日常生活に支障をきたすこともありますが、治療により症状の改善が期待できます。
主な治療方法
薬物療法
膀胱の過剰な収縮を抑える薬を使用します。現在は副作用の少ない薬剤もあり、多くの方で症状の改善が期待できます。
生活指導
水分摂取や排尿習慣の見直しなどにより、症状の改善を図ります。
受診の目安
・急に強い尿意を感じる
・トイレが近い
・夜間に何度も起きる
これらの症状でお困りの方は、お気軽にご相談ください。
(4)尿失禁について
尿失禁は、多くの方が悩まれている症状で、決して珍しいものではありません。
当科では、患者さん一人ひとりの症状に応じて、適切な治療を行っています。
女性医師による専門外来も行っておりますので、安心してご相談いただけます。
主な症状
・咳やくしゃみで尿が漏れる
・急に強い尿意を感じて間に合わない
・トイレが近い
主な治療方法
保存的治療
骨盤底筋訓練(体操)や生活習慣の見直しにより、症状の改善を図ります。
手術療法
保存的治療で改善しない場合には、手術を行うことがあります。
当科では低侵襲な手術(TVT・TOT)にも対応しています。
尿失禁は治療により改善が期待できる症状です。
一人で悩まず、お気軽にご相談ください。
(5) 骨盤臓器脱について
当院では、経験豊富な女性医師による専門的な診療を行っています。
ロボット支援下仙骨固定術(RASC)を中心に、再発の少ない低侵襲治療を積極的に行っています。

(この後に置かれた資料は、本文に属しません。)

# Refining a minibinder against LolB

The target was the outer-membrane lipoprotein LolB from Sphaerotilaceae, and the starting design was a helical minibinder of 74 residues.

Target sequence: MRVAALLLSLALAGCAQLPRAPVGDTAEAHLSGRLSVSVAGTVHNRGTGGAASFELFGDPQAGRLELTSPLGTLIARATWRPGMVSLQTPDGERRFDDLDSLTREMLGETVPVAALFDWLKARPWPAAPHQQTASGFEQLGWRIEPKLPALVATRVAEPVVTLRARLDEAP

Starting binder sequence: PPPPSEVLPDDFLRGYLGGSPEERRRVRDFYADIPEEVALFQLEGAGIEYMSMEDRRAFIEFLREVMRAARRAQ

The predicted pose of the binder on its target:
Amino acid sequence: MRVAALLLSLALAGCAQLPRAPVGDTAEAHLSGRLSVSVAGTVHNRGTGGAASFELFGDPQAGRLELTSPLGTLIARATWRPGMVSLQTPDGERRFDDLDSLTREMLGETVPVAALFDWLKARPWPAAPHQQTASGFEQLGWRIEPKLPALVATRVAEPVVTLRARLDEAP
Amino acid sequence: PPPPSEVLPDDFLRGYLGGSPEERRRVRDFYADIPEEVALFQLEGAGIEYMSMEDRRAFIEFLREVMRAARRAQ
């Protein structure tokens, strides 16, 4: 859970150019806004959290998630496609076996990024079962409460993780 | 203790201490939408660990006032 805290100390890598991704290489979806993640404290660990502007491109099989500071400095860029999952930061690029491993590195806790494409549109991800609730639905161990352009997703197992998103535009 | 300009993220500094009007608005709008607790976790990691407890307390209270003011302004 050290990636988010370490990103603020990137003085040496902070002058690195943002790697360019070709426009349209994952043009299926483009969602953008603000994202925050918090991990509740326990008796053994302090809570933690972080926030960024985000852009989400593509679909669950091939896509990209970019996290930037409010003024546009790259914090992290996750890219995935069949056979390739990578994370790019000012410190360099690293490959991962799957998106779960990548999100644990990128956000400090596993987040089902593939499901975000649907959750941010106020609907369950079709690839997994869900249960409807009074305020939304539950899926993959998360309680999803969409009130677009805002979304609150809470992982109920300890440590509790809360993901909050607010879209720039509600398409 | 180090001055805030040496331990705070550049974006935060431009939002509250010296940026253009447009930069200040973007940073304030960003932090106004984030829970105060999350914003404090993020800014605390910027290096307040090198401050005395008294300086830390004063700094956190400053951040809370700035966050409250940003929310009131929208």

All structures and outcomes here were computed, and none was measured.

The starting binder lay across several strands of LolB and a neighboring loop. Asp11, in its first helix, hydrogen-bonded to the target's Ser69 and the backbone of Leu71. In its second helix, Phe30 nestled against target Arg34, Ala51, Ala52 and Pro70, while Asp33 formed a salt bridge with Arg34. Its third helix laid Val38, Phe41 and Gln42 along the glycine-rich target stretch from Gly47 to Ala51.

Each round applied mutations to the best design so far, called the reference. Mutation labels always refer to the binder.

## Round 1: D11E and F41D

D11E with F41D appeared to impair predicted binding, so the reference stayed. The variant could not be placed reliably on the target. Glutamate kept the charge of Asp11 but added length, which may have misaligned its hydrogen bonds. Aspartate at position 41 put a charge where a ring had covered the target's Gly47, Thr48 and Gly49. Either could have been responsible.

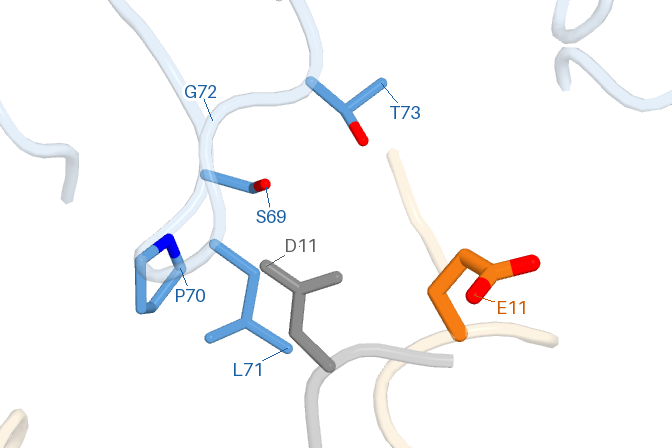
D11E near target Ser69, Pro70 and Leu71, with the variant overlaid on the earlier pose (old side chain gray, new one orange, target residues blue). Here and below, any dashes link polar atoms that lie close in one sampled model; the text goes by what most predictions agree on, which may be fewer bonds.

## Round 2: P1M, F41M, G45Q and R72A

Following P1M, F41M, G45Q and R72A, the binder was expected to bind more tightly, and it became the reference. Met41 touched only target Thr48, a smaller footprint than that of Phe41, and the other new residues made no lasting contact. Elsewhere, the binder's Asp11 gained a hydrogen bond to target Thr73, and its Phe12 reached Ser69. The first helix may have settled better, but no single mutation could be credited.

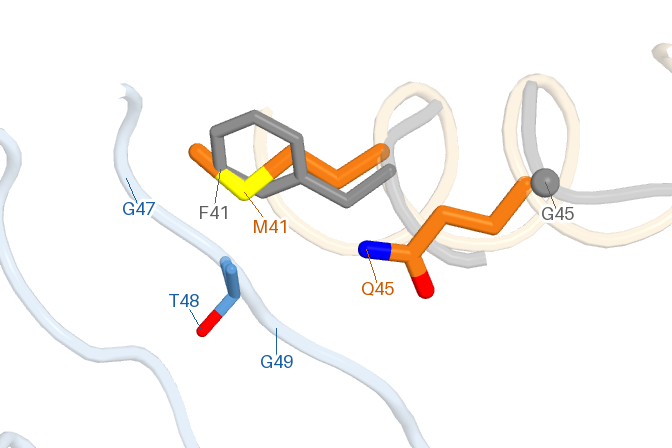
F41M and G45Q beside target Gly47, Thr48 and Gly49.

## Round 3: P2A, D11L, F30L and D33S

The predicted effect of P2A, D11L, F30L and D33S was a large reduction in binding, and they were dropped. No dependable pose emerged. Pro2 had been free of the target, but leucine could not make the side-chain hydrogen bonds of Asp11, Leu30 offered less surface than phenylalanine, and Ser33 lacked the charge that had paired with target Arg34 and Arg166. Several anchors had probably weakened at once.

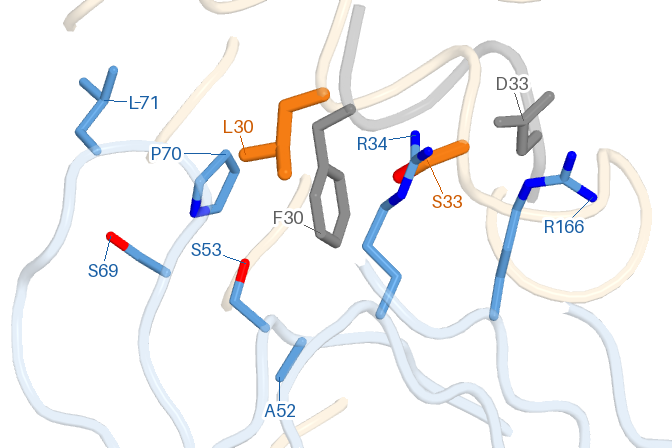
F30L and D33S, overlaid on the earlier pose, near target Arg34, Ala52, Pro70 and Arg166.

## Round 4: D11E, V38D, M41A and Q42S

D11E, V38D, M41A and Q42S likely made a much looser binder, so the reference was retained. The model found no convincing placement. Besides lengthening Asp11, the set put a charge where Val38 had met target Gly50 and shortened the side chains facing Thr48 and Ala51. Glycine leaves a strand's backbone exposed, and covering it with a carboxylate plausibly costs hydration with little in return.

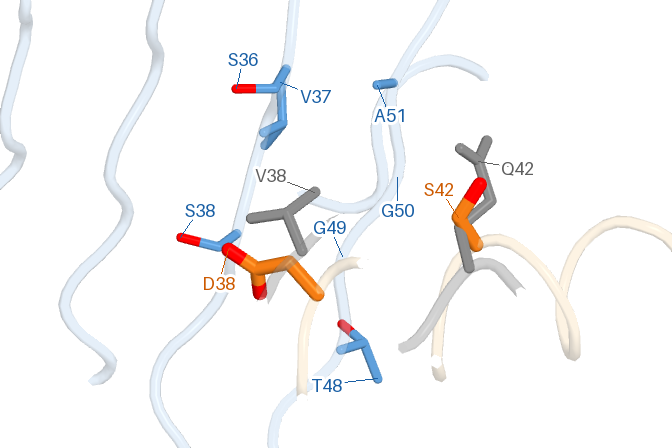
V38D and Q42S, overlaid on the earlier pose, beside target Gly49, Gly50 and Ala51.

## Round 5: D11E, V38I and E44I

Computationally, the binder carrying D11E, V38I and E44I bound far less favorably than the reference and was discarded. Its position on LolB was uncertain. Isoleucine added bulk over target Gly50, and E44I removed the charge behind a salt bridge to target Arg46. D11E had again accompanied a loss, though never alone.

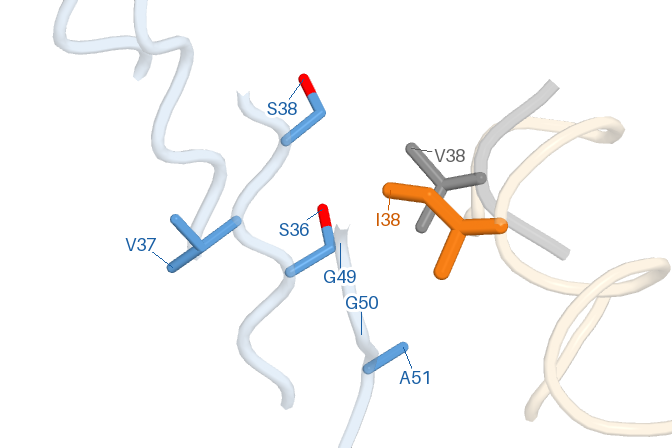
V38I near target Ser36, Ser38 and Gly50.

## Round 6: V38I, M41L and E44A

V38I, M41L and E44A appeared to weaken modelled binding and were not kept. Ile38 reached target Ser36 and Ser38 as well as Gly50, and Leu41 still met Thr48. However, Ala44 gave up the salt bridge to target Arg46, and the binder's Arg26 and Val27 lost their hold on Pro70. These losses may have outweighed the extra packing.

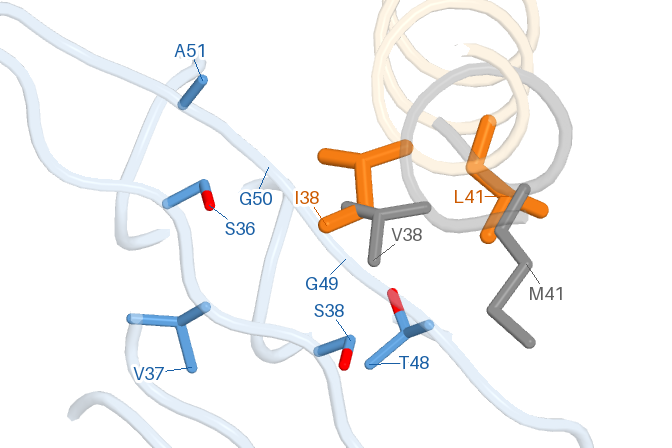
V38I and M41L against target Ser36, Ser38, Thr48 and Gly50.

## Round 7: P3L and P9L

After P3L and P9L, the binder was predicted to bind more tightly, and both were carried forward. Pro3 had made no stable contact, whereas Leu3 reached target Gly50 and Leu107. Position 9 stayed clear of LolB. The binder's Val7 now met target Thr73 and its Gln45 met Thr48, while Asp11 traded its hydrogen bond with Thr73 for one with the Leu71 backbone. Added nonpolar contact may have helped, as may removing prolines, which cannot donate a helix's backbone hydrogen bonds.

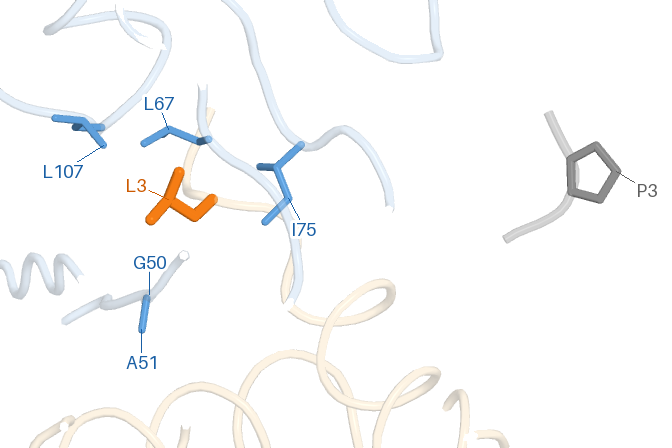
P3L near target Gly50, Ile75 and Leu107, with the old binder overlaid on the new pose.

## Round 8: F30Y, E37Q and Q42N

骨盤臓器脱(Pelvic Organ Prolapse)は、子宮や膀胱、直腸などの臓器が下がり、膣から外に出てしまう疾患です。
日常生活の質に大きく影響することがありますが、適切な治療により改善が期待できます。
主な治療方法
保存的治療
骨盤底筋訓練などにより、症状の改善を図ります。
手術療法
ロボット支援下仙骨固定術(RASC)
骨盤臓器をメッシュで支え、元の位置に戻す手術です。
再発が少なく、術後の回復が早いことが特徴です。
女性医師による診察も行っておりますので、安心してご相談ください。